Interpreting purity ratios in practice

A260/A280 below 1.7 (DNA) or 1.9 (RNA): protein or phenol contamination. A re-clean step — column purification or phenol:chloroform extraction — is usually needed before sensitive enzyme-based applications.

A260/A230 below 1.8: common after column-based DNA purification, often from residual chaotropic salts (guanidinium) or ethanol wash carry-over. An additional wash step and complete drying of the column membrane before elution usually corrects this. Very low A260/A230 (below 1.5) can severely inhibit PCR.

Ratios above the “pure” range: occasionally seen when the A260 is very low and the absorbance values are near the instrument’s noise floor, making ratios unreliable. If your A260 is below about 0.05, dilute or re-elute and remeasure for a more reliable reading.

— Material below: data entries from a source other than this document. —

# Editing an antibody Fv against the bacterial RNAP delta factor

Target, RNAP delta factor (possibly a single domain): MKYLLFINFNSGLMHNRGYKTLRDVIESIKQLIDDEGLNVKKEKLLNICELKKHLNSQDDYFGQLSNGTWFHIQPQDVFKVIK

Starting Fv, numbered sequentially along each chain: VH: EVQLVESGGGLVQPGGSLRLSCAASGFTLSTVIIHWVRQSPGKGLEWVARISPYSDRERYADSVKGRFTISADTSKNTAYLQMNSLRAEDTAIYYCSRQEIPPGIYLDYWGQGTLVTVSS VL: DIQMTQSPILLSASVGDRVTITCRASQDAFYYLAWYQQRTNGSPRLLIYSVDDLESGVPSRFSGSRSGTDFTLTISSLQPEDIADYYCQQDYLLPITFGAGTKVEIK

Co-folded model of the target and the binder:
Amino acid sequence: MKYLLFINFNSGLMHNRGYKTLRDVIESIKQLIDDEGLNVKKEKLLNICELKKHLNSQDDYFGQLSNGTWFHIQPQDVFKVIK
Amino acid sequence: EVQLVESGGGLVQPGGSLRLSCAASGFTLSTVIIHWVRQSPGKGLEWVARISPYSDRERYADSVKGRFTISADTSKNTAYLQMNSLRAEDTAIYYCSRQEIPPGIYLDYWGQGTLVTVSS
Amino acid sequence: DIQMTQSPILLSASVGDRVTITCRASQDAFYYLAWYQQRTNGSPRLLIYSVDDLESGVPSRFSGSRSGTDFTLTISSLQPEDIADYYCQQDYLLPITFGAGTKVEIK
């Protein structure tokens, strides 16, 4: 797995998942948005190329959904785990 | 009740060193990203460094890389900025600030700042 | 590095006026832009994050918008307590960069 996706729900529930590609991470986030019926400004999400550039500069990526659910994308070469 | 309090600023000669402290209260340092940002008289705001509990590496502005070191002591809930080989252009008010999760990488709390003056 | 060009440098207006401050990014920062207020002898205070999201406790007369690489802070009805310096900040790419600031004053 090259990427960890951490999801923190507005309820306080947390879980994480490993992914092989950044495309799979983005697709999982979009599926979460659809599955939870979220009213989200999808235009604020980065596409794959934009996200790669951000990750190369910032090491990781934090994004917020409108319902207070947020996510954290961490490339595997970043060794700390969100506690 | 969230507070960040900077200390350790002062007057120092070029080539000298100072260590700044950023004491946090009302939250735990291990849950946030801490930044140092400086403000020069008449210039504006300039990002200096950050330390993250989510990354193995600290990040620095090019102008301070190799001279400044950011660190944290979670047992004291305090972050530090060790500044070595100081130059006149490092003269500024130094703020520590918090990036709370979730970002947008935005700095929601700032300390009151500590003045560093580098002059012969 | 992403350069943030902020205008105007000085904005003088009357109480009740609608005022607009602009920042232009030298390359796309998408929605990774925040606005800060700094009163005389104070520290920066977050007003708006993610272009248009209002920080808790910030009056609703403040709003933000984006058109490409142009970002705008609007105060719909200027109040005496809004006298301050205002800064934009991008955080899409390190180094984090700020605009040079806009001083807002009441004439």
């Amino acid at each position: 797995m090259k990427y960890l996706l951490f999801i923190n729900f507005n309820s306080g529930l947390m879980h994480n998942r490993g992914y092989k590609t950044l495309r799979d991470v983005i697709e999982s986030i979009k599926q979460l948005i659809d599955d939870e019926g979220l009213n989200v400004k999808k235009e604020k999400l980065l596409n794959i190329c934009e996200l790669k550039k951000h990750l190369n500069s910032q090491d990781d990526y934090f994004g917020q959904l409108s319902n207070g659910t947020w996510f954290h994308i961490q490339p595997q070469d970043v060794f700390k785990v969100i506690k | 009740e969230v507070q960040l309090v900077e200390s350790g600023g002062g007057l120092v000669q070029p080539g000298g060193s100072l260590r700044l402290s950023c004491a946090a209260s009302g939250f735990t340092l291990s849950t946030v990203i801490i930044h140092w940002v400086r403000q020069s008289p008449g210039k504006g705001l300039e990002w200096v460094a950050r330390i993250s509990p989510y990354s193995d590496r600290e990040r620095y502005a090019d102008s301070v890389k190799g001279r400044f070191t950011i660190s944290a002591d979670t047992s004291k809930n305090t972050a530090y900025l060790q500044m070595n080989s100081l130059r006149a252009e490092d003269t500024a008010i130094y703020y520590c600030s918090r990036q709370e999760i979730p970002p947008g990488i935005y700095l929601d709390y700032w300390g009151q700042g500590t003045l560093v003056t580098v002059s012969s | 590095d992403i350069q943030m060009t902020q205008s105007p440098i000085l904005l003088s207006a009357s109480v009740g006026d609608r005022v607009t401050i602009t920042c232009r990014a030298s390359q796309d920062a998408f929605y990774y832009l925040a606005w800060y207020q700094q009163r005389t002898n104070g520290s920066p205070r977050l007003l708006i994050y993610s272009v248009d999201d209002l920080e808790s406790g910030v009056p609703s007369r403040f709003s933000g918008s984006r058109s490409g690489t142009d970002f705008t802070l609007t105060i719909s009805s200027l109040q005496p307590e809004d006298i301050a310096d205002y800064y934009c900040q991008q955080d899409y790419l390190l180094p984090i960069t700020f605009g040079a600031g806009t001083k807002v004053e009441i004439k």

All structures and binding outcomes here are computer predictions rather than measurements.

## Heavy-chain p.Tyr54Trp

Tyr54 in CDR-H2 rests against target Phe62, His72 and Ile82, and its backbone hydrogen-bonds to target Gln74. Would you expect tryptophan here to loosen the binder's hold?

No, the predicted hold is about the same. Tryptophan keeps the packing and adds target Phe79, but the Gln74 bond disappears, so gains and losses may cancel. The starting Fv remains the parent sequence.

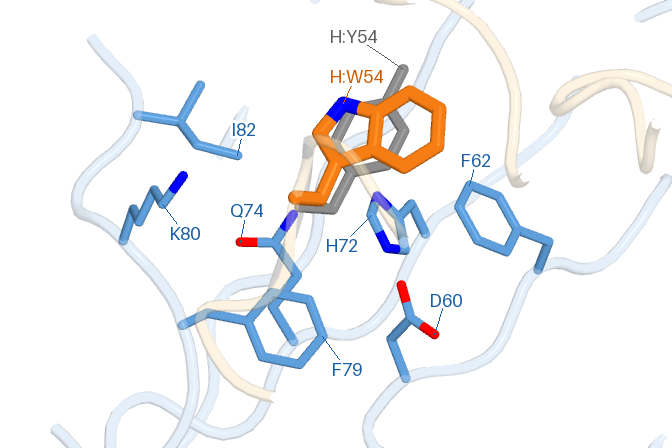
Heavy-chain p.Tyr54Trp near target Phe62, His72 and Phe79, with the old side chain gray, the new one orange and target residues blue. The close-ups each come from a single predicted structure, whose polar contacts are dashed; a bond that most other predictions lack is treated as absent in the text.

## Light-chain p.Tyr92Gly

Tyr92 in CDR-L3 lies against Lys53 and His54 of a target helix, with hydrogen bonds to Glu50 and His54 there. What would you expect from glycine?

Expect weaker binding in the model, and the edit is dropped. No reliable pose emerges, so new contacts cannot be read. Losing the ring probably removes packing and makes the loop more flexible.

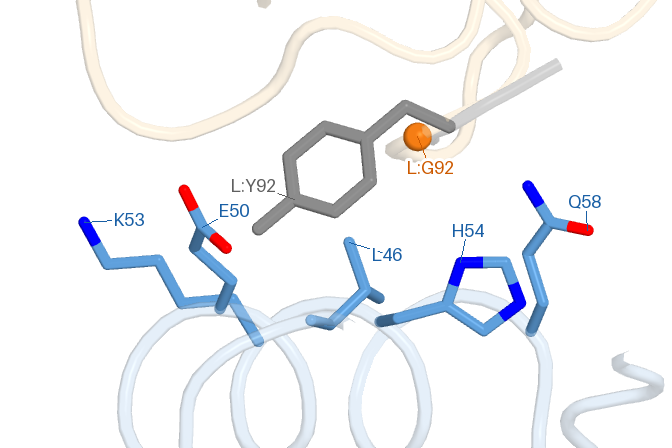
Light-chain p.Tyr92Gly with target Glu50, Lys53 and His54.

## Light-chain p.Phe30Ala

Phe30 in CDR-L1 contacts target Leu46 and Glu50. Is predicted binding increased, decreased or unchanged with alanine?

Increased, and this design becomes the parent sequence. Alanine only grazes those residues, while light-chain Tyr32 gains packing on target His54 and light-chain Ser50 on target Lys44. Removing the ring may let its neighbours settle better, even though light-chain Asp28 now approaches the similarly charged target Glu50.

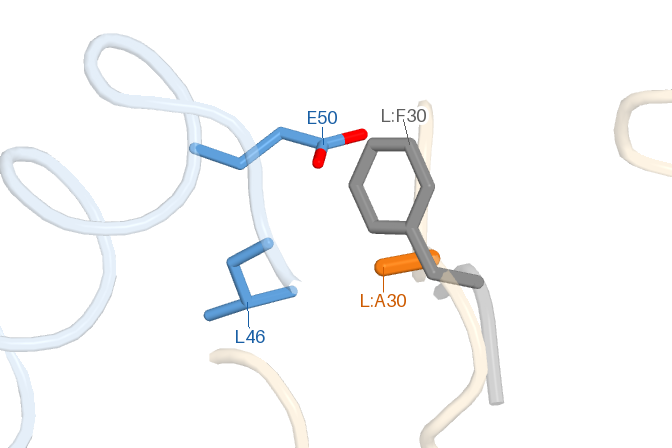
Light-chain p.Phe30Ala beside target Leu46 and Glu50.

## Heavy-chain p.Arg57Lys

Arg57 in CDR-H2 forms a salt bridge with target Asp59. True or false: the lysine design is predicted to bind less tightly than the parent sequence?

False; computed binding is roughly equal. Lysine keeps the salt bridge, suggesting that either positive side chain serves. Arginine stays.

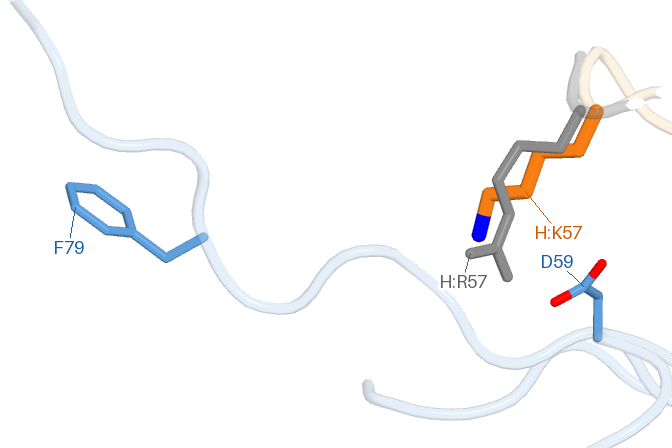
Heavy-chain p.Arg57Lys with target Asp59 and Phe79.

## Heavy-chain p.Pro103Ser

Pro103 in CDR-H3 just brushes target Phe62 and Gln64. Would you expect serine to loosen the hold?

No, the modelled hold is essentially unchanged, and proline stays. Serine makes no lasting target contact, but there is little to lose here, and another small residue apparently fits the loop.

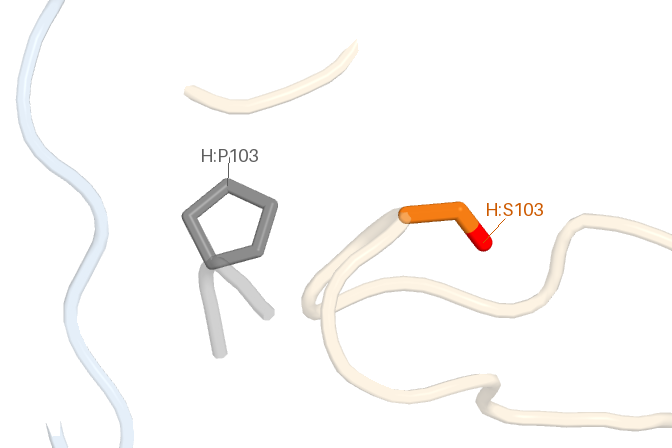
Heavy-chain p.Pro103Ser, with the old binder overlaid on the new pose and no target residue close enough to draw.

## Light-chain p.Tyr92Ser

Dilution factor — when and why

Many spectrophotometers measure in pure solution without dilution (especially microvolume instruments like NanoDrop). If you measured a diluted aliquot instead, enter the dilution factor here to recover the concentration of the original undiluted stock. For example, if you diluted 1 µL into 49 µL (a 50× dilution) and measured the resulting solution, enter 50 as the dilution factor.